* _Assignment_
Restate word for word the entries below, starting at the line with "This change puts" and ending at the line with "R58F now appears". Keep both end lines and omit the pictures.

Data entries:
=-=-=
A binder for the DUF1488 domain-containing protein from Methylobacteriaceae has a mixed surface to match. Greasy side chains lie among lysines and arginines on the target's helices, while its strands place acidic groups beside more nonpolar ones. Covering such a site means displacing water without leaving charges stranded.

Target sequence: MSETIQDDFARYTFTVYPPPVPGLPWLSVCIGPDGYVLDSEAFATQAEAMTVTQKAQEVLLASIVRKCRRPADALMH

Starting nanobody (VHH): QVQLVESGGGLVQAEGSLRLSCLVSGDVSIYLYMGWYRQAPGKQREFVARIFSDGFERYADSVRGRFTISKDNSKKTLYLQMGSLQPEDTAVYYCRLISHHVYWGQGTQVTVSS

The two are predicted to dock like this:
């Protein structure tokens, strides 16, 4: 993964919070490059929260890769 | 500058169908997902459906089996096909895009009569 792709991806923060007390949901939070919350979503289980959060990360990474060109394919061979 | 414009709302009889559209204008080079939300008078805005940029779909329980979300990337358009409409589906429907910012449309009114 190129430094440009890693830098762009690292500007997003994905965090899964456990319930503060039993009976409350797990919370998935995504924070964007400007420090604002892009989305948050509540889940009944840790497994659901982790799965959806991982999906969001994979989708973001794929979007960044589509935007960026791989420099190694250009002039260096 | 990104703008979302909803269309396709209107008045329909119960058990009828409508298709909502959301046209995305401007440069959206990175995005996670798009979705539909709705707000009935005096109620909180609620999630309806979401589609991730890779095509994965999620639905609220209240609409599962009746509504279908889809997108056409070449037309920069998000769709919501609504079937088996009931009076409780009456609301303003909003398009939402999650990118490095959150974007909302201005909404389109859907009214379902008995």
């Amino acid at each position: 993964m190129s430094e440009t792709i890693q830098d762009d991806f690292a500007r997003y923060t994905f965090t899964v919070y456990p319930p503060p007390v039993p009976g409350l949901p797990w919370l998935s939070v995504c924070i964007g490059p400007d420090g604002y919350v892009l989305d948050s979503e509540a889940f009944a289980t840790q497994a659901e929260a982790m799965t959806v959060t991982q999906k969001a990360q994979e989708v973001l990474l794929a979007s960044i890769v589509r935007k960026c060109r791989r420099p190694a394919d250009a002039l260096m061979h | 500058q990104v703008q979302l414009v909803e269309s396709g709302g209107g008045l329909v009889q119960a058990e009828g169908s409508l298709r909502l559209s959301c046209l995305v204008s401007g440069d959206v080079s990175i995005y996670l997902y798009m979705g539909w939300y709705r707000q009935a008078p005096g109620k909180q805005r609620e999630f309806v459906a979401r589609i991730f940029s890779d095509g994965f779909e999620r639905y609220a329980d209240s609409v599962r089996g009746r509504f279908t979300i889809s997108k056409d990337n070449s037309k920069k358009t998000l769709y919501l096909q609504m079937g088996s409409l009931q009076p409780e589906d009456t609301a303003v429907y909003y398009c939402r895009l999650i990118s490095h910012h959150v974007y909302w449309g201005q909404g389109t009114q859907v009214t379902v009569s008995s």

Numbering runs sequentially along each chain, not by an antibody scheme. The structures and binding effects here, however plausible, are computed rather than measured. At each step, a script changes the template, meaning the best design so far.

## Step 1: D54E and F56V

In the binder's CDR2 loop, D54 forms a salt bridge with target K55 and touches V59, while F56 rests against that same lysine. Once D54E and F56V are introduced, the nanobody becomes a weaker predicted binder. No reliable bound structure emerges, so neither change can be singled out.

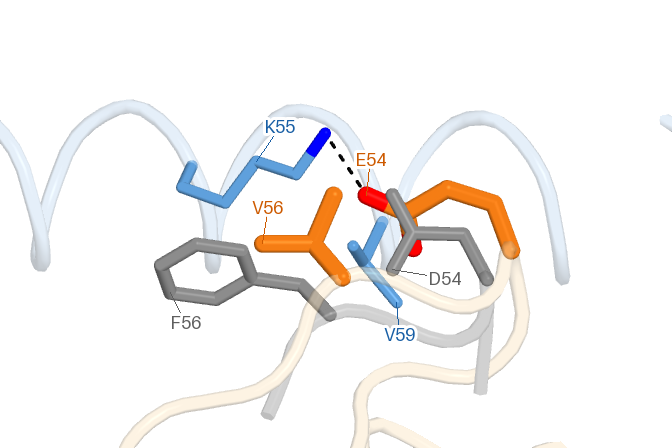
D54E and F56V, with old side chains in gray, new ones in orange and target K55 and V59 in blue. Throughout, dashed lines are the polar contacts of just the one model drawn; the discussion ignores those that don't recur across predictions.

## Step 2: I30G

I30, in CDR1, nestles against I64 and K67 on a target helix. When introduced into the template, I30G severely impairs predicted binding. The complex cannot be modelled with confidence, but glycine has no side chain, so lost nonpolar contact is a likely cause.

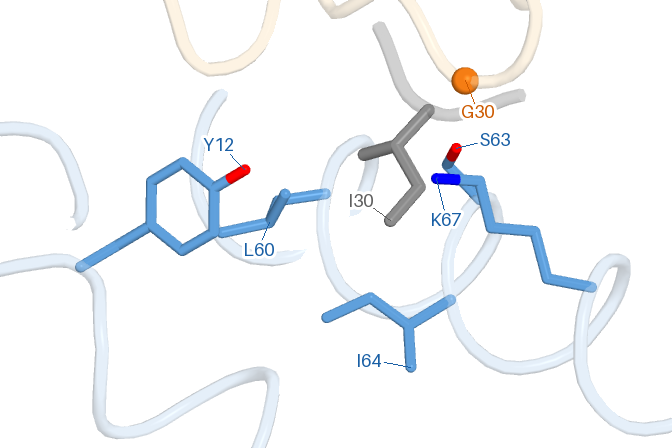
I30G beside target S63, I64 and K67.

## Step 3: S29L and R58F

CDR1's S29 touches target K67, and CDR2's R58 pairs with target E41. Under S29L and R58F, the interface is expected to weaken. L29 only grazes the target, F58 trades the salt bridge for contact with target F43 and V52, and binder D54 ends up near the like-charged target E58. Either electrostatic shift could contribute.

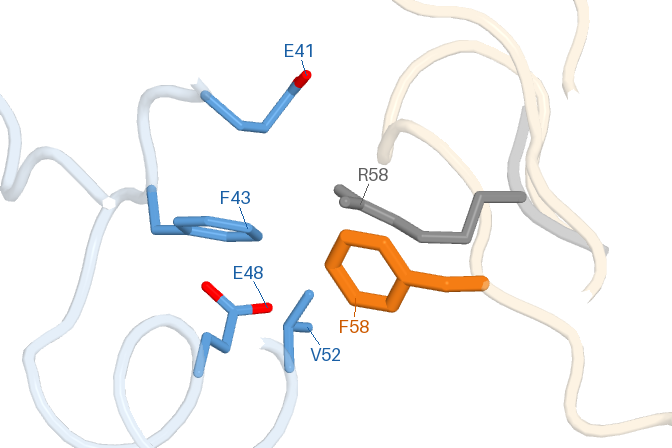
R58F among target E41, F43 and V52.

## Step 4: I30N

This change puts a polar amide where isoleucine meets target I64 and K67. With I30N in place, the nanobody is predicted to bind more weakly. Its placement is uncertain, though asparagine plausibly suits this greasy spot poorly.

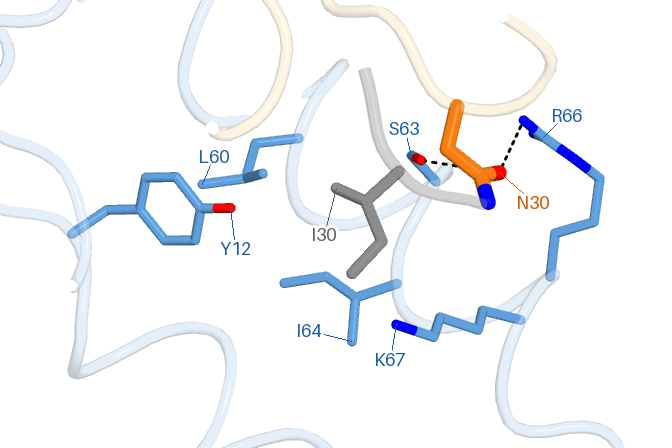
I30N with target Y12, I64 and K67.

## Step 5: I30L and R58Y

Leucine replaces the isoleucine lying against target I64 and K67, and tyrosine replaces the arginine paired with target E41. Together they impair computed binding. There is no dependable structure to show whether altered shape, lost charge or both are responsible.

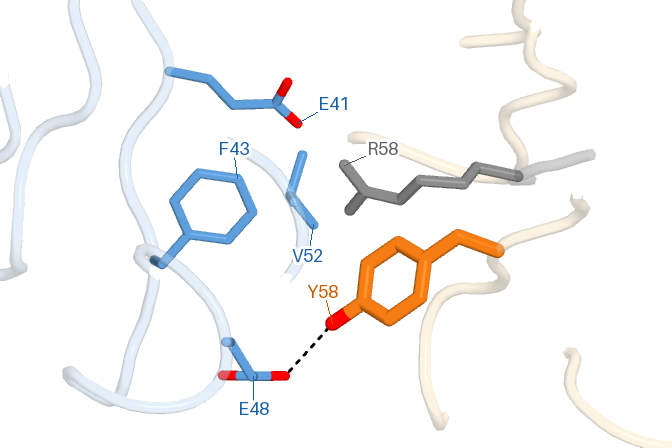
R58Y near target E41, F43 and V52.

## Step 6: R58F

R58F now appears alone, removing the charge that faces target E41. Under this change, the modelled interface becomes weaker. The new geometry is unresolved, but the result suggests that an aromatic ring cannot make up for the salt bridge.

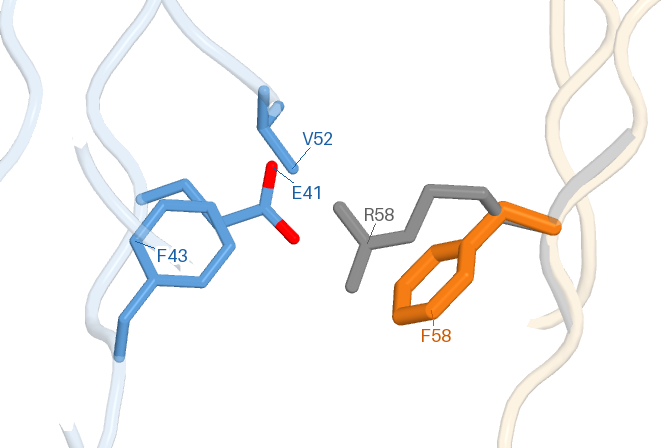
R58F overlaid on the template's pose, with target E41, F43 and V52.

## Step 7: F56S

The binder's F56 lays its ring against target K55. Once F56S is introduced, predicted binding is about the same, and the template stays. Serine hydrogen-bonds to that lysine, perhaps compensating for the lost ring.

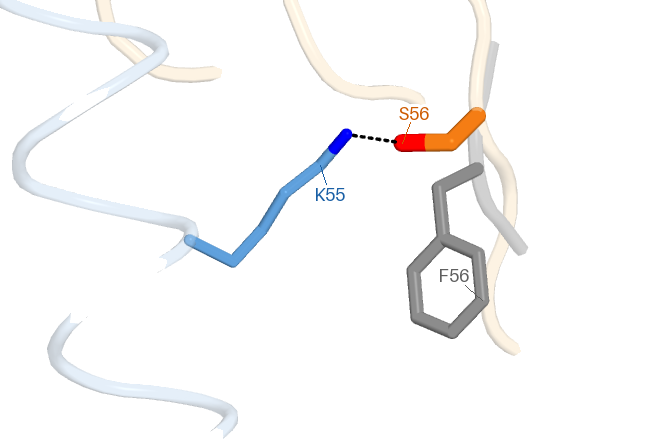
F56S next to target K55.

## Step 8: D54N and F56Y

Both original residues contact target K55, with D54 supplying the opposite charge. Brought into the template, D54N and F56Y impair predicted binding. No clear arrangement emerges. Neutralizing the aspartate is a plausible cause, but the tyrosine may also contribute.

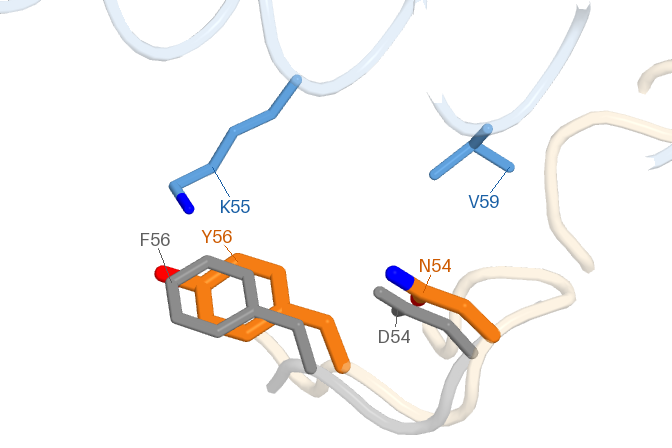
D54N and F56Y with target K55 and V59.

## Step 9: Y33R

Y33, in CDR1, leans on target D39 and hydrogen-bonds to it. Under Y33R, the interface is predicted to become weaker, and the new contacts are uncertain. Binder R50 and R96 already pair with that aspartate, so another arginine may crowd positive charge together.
=-=-=
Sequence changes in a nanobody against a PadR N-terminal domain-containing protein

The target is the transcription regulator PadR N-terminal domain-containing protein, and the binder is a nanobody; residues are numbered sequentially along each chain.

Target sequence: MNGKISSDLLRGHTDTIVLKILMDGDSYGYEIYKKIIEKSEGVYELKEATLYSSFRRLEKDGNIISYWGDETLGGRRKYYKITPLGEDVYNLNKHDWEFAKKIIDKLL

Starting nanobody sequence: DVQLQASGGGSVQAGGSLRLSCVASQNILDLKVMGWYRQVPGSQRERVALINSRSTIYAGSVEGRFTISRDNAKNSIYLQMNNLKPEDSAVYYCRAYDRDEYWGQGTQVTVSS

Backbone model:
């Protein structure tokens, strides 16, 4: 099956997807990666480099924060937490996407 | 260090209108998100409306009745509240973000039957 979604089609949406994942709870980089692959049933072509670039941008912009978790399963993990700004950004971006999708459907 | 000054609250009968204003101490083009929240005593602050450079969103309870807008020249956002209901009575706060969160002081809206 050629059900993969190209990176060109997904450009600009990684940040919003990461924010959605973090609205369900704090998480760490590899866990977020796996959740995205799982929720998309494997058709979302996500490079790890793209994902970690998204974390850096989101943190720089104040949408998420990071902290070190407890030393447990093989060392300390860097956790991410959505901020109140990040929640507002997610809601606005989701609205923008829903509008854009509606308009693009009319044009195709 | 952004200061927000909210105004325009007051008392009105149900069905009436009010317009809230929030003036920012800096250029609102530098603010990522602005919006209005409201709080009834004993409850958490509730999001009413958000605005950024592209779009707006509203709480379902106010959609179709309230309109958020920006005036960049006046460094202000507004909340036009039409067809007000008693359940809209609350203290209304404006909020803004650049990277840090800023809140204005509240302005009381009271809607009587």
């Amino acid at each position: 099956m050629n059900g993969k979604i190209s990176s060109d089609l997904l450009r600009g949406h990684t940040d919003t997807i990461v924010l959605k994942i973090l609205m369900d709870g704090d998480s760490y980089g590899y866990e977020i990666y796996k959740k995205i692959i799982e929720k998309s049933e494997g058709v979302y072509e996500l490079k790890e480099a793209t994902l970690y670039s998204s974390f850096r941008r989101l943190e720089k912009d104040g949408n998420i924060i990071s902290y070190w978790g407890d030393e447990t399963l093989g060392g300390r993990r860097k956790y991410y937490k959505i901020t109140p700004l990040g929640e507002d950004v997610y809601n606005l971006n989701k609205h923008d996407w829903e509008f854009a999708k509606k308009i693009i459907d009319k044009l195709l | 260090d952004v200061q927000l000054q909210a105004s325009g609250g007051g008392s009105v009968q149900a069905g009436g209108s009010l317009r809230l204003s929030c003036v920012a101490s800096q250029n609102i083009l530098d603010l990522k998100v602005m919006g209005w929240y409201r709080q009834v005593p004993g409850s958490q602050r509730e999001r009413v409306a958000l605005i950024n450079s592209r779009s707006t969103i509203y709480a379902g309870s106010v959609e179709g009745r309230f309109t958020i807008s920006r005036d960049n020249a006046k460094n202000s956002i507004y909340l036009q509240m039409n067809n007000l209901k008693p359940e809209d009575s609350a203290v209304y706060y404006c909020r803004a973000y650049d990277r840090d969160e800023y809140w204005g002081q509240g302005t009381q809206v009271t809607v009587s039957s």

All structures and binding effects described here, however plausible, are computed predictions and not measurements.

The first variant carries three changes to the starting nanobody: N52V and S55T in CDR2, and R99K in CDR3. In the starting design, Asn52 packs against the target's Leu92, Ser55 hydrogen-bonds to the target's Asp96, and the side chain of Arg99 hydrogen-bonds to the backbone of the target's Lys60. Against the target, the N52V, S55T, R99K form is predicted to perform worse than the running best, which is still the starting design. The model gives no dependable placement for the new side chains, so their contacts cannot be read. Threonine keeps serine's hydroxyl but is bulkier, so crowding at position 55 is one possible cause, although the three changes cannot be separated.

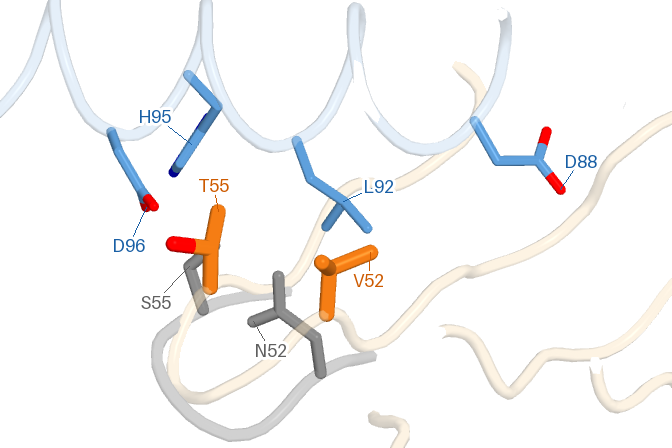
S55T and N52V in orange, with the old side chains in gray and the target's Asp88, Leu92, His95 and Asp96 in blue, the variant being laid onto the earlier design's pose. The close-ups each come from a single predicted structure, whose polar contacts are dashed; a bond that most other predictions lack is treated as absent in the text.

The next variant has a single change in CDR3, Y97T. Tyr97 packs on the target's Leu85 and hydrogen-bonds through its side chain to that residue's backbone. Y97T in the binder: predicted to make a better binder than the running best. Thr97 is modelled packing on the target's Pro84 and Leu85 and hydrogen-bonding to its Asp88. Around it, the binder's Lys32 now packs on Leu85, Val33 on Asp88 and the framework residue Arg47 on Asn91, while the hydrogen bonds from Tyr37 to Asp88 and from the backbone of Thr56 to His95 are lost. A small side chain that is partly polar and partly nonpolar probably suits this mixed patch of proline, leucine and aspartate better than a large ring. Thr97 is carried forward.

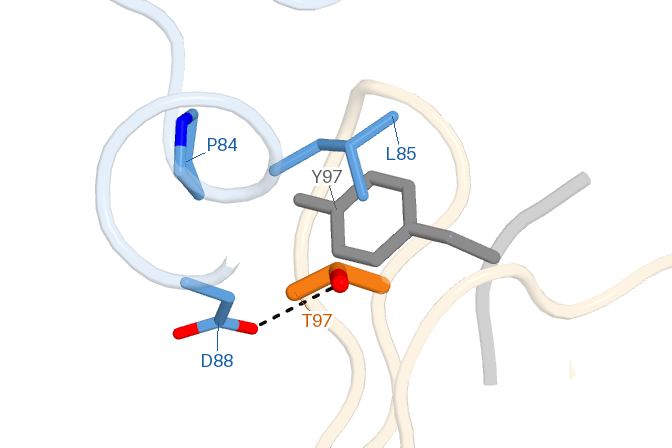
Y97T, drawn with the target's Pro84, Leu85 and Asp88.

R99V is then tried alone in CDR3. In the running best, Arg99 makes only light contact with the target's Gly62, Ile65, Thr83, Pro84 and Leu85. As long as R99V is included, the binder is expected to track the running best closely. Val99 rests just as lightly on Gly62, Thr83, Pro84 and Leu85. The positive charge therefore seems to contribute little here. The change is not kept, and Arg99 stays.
=-=-=
* _Response to this task_
This change puts a polar amide where isoleucine meets target I64 and K67. With I30N in place, the nanobody is predicted to bind more weakly. Its placement is uncertain, though asparagine plausibly suits this greasy spot poorly.

I30N with target Y12, I64 and K67.

## Step 5: I30L and R58Y

Leucine replaces the isoleucine lying against target I64 and K67, and tyrosine replaces the arginine paired with target E41. Together they impair computed binding. There is no dependable structure to show whether altered shape, lost charge or both are responsible.

R58Y near target E41, F43 and V52.

## Step 6: R58F

R58F now appears alone, removing the charge that faces target E41. Under this change, the modelled interface becomes weaker. The new geometry is unresolved, but the result suggests that an aromatic ring cannot make up for the salt bridge.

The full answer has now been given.